Yogananda suggests that Jesus and other prophets such as Elijah, Kabir, and Muhammed were all masters of Kriya. He suggests “the advanced yogi transmutes his cells into pure energy […] by which they cause their bodies to materialize and dematerialize at will.
Certain theologians find this a pretty exciting theory as many of the prophets mentioned had occurrences of dematerialization. Kriya Yoga can, theoretically, explain some of Jesus’ miracles in Christianity.
Yogananda suggests that a lesser yogi could still be able to lessen and even prevent the decay of tissues. While not mentioned directly, we assume he means the yogi’s tissue rather than healing.
Yogananda wrote many books in addition to Autobiography of a Yogi, which discusses Kriya at great length, one of those was God Talks With Arjuna: The Bhagavad Gita.
In this book, he describes how he believes that Kriya was given to ‘Manu,’ whom certain Eastern religions believe was the first man who passed it down through time.
It is suggested widely that Kriya yoga was trendy in ancient India but eventually fell into secrecy.

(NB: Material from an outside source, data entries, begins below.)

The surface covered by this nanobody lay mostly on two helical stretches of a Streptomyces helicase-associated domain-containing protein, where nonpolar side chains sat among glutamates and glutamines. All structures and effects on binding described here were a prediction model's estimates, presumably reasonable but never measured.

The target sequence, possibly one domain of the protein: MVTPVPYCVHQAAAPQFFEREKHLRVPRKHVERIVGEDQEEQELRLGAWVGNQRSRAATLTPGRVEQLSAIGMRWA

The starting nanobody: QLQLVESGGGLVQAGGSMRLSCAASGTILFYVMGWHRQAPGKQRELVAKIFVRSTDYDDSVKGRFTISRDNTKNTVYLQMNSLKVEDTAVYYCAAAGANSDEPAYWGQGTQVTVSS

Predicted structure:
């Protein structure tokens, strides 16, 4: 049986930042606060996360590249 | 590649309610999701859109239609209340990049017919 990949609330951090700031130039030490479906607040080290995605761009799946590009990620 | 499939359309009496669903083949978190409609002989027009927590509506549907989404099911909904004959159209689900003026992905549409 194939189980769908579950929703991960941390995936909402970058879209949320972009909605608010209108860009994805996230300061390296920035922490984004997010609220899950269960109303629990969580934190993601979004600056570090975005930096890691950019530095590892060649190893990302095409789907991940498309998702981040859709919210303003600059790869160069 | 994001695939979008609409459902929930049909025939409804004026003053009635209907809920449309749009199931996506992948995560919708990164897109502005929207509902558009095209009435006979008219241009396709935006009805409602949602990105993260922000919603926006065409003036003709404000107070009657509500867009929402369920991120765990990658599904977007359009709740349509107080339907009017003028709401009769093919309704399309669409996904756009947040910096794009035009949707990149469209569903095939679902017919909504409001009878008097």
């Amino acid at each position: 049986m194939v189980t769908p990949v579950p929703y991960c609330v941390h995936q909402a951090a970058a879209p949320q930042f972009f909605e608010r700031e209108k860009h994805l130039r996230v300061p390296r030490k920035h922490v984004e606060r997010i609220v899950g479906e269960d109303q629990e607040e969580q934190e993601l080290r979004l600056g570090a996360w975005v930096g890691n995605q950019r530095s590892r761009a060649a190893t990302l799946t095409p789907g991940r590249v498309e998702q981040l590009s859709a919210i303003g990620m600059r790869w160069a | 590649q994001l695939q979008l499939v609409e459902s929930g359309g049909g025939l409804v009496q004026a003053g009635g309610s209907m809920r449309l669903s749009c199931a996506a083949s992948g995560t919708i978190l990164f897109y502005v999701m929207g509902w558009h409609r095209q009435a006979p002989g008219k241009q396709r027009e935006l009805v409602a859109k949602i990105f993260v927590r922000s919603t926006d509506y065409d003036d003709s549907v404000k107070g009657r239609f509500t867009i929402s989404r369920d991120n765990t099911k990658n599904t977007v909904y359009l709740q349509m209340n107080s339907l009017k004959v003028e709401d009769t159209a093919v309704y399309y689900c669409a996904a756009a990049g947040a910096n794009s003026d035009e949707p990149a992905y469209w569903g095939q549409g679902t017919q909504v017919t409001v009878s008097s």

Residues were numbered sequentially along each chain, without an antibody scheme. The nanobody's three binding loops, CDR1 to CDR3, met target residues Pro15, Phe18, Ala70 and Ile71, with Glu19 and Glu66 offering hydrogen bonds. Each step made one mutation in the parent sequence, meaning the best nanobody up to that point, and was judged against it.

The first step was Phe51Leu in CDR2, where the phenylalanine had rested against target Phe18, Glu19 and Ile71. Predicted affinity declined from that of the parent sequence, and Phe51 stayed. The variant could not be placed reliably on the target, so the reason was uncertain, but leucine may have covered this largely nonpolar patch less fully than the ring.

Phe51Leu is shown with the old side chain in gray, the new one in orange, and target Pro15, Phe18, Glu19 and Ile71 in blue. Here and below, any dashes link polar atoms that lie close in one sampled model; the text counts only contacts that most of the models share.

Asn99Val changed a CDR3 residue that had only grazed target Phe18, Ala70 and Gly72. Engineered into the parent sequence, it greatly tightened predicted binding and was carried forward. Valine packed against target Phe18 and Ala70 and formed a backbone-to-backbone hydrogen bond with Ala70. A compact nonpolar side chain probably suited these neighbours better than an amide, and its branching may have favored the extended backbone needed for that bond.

Due to this vital relationship with a Guru and disciple and the secret ceremony required, Yogananda describes how it was lost to “priestly secrecy and man’s indifference.”
While the Bhagavad Gita, the main text in Buddhism, directly mentions Kriya by name, this is perhaps to do with translation as Kriya means action. In contrast, Yoga means ‘to join,’ so ‘Kriya yoga’ can be considered more of a descriptive western label, which is a bit like describing ‘chai tea’ as ‘chai’ means ‘tea’ in Hindi.

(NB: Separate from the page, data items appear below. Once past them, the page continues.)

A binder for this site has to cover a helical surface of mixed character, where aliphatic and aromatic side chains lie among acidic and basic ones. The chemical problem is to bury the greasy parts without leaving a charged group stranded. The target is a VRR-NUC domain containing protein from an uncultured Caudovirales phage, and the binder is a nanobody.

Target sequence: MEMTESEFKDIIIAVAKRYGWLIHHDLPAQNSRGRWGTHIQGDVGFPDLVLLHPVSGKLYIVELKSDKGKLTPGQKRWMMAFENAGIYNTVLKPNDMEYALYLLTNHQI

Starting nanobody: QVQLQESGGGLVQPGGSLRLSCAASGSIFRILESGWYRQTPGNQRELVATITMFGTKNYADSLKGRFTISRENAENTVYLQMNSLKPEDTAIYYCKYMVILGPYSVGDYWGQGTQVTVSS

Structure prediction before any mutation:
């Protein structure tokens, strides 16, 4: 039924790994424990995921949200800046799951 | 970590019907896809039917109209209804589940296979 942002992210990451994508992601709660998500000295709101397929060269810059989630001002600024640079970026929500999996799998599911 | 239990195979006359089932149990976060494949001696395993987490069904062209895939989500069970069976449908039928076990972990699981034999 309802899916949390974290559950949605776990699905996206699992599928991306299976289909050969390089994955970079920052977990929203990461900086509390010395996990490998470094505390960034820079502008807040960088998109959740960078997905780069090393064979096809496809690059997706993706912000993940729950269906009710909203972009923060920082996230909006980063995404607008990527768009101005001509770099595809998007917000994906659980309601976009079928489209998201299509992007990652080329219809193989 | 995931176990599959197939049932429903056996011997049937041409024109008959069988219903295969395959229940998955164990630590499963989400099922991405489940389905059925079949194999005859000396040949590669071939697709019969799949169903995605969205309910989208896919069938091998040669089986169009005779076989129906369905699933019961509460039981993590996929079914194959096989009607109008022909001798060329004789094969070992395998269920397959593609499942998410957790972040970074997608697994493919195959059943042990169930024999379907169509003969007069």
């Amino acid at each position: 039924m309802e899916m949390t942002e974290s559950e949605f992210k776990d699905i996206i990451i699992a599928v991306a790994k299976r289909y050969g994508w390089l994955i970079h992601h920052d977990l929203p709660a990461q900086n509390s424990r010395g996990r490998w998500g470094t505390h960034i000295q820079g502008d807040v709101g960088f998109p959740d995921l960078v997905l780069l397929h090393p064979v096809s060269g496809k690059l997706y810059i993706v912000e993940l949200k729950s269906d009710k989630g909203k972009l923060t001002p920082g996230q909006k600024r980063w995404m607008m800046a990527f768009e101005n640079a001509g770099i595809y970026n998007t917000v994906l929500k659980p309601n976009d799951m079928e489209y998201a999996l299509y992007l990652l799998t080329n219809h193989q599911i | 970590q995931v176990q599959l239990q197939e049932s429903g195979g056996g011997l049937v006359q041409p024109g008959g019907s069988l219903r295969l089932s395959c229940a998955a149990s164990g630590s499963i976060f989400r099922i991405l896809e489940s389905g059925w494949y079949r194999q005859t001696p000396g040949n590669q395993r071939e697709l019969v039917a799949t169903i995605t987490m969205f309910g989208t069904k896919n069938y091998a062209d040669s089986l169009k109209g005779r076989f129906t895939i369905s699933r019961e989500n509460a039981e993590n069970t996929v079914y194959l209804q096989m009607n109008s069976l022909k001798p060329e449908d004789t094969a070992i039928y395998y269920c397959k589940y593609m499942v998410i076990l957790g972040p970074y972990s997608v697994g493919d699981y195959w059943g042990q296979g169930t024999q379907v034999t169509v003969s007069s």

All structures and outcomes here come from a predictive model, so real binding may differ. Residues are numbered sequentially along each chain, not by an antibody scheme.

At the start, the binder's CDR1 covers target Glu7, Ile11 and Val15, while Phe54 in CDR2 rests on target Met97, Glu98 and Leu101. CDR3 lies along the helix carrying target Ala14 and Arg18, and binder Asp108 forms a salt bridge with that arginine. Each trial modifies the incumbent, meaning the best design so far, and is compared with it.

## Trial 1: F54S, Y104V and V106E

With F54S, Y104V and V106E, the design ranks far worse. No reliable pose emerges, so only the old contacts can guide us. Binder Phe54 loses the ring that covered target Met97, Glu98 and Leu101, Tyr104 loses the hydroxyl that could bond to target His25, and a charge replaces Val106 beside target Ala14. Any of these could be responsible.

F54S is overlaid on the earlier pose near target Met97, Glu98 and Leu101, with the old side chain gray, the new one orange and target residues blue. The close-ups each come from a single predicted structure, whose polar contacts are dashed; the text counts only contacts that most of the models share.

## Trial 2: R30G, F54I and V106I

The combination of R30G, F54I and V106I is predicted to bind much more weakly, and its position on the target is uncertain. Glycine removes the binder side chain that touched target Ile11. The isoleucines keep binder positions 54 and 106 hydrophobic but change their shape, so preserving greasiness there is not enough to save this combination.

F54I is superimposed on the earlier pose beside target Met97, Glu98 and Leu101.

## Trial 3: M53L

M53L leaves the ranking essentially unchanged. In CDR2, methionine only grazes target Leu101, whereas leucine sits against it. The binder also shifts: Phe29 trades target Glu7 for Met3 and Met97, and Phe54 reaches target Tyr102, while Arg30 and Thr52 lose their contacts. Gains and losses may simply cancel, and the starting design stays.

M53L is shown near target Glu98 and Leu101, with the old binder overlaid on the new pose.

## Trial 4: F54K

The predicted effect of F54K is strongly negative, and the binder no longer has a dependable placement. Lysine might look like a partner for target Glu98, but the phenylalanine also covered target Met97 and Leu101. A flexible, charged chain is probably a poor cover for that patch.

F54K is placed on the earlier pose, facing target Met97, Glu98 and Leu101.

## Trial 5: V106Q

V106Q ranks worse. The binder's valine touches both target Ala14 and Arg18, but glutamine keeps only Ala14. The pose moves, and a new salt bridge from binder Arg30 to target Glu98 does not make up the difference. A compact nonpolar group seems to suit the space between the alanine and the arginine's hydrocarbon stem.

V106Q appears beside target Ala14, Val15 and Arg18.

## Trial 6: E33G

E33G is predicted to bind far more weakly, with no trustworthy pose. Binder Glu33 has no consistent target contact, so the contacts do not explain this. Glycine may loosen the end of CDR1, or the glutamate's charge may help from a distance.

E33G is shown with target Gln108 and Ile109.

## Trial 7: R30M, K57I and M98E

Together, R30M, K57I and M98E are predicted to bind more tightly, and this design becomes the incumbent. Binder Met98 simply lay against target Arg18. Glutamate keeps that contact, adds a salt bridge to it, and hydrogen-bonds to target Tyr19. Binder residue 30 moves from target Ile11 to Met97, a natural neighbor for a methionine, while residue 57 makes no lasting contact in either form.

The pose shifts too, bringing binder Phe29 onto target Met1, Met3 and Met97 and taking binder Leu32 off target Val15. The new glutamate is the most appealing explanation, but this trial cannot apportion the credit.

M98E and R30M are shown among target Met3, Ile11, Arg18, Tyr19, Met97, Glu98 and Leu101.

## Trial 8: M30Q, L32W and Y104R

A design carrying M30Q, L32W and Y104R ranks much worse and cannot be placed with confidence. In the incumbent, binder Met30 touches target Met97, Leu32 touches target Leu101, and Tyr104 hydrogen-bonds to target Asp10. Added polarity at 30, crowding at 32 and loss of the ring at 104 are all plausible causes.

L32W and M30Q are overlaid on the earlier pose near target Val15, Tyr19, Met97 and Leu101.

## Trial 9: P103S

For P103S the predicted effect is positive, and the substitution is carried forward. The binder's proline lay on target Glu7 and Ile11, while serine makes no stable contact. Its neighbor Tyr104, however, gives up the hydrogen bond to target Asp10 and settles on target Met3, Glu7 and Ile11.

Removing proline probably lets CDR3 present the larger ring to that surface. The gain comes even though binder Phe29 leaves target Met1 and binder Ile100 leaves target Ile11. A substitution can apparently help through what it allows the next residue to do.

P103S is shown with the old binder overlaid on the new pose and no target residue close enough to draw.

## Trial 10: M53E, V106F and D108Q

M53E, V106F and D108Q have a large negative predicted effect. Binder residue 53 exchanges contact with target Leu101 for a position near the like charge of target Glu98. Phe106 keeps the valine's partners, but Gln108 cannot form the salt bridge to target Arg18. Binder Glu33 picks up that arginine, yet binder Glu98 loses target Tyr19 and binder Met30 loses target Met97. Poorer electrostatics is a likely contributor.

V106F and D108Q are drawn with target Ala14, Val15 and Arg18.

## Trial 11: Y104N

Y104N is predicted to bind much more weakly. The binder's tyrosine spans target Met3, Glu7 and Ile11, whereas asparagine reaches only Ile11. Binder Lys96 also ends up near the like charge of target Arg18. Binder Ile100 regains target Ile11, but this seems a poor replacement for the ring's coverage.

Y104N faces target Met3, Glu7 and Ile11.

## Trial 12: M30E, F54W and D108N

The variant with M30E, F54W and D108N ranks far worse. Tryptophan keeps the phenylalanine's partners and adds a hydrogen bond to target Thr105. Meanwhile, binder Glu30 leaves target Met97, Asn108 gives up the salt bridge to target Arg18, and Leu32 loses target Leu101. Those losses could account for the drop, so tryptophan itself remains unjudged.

Regardless, this is important because Yogananda suggests Kriya is described in parts of the Bhagavad Gita, which is essential as he suggests they are described by Krishna himself, the supreme God of Hinduism.

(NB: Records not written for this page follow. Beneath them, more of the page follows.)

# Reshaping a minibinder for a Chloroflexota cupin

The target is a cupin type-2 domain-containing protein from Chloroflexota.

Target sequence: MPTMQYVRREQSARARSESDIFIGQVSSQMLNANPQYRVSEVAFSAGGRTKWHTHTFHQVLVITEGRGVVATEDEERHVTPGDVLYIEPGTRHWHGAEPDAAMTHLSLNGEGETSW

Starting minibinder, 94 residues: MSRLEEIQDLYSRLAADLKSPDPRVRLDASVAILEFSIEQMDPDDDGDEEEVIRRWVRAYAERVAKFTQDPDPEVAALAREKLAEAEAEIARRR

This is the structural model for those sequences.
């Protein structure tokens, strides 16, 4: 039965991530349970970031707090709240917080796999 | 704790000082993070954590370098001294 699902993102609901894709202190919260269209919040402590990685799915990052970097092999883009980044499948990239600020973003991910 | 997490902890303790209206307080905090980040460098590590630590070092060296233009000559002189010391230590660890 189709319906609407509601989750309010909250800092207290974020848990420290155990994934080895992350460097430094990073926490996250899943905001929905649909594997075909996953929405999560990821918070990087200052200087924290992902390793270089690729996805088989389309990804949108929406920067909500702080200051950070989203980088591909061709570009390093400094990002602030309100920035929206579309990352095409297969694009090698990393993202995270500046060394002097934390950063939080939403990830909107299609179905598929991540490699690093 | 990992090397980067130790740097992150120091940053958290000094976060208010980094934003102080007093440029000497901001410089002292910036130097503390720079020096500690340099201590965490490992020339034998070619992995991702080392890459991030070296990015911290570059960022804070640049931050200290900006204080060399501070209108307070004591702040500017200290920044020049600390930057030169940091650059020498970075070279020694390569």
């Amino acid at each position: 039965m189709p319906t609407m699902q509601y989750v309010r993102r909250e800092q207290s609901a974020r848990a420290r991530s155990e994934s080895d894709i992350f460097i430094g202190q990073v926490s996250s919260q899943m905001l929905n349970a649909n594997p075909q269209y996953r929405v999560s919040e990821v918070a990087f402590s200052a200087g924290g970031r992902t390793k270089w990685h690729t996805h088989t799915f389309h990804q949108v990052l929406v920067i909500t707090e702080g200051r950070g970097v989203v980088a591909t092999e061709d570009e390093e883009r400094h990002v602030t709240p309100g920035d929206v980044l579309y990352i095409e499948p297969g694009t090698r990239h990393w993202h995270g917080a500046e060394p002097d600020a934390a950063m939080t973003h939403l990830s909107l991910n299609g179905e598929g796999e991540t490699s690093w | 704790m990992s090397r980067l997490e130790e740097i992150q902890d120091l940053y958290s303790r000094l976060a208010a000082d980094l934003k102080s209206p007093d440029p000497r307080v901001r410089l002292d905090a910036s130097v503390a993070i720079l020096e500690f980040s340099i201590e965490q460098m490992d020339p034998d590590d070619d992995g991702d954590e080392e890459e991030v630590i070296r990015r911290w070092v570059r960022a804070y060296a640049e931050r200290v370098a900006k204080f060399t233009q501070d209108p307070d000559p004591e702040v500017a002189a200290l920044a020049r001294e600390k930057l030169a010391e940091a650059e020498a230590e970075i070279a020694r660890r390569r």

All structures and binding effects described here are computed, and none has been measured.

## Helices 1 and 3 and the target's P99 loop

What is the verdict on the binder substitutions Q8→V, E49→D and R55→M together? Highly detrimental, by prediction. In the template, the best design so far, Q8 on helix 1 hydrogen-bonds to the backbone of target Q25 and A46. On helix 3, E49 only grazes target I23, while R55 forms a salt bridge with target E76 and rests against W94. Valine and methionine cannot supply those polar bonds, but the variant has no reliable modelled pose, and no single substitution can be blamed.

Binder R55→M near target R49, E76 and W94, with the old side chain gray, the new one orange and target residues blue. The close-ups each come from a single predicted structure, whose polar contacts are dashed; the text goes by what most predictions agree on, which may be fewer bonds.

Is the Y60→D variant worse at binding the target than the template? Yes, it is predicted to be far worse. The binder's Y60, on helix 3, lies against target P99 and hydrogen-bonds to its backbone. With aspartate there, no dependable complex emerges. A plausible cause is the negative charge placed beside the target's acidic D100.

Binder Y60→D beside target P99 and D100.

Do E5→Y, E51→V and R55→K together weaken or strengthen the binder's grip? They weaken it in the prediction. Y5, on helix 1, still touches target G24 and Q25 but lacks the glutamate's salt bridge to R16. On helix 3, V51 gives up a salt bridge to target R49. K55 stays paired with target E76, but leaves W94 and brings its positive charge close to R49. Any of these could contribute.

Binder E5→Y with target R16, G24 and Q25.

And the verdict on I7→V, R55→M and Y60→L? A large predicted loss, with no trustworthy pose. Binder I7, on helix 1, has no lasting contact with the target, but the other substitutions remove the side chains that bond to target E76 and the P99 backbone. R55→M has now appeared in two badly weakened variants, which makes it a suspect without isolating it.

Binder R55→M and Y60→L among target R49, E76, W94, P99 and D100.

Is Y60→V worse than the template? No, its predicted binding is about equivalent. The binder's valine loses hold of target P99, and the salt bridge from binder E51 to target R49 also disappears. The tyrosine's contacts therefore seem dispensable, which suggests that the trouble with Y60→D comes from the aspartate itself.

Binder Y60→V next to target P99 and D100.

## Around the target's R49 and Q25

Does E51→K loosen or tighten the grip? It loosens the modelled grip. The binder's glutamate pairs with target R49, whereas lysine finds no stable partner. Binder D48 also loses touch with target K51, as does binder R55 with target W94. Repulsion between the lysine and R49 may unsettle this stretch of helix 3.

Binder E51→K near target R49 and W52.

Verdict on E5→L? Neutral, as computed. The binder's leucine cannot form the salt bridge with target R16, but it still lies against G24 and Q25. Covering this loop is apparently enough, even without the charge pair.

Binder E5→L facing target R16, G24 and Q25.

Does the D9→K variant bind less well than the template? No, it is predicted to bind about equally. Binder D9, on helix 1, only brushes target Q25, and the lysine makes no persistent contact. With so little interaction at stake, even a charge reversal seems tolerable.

The Yoga Sutras of Patanjali also mentions kriya or action, which defines three ‘types’ of kriya or action.
Kriya Yoga (the yoga of action) is tapas (asceticism), svadhyaya (recitation), and pranidhana (devotion) to Ishvara (generally describing the umbrella of Gods, including the supreme God.
So, you may not have readily heard of Kriya Yoga. It is not the most accessible yoga to Westerners because of its esoteric intentions and basis in Eastern religion and texts. However, other forms of yoga, in general, will likely draw from certain parts of Kriya yoga.
Kriya Yoga is that the original practices are swaddled in secrecy. The practice should be passed down through the sacred relationship between Guru and his disciple.
As Yogananda points out, this is why the practice was generally lost to history. The more modern realizations try to bring it to a broader audience and make it more accessible. Still, a few actual Kriya Yoga classes focus on their original practice.
It’s an interesting one, apparently passed down from God to man, allowing even Jesus to use it and allowing him powers of materialization: riveting stuff.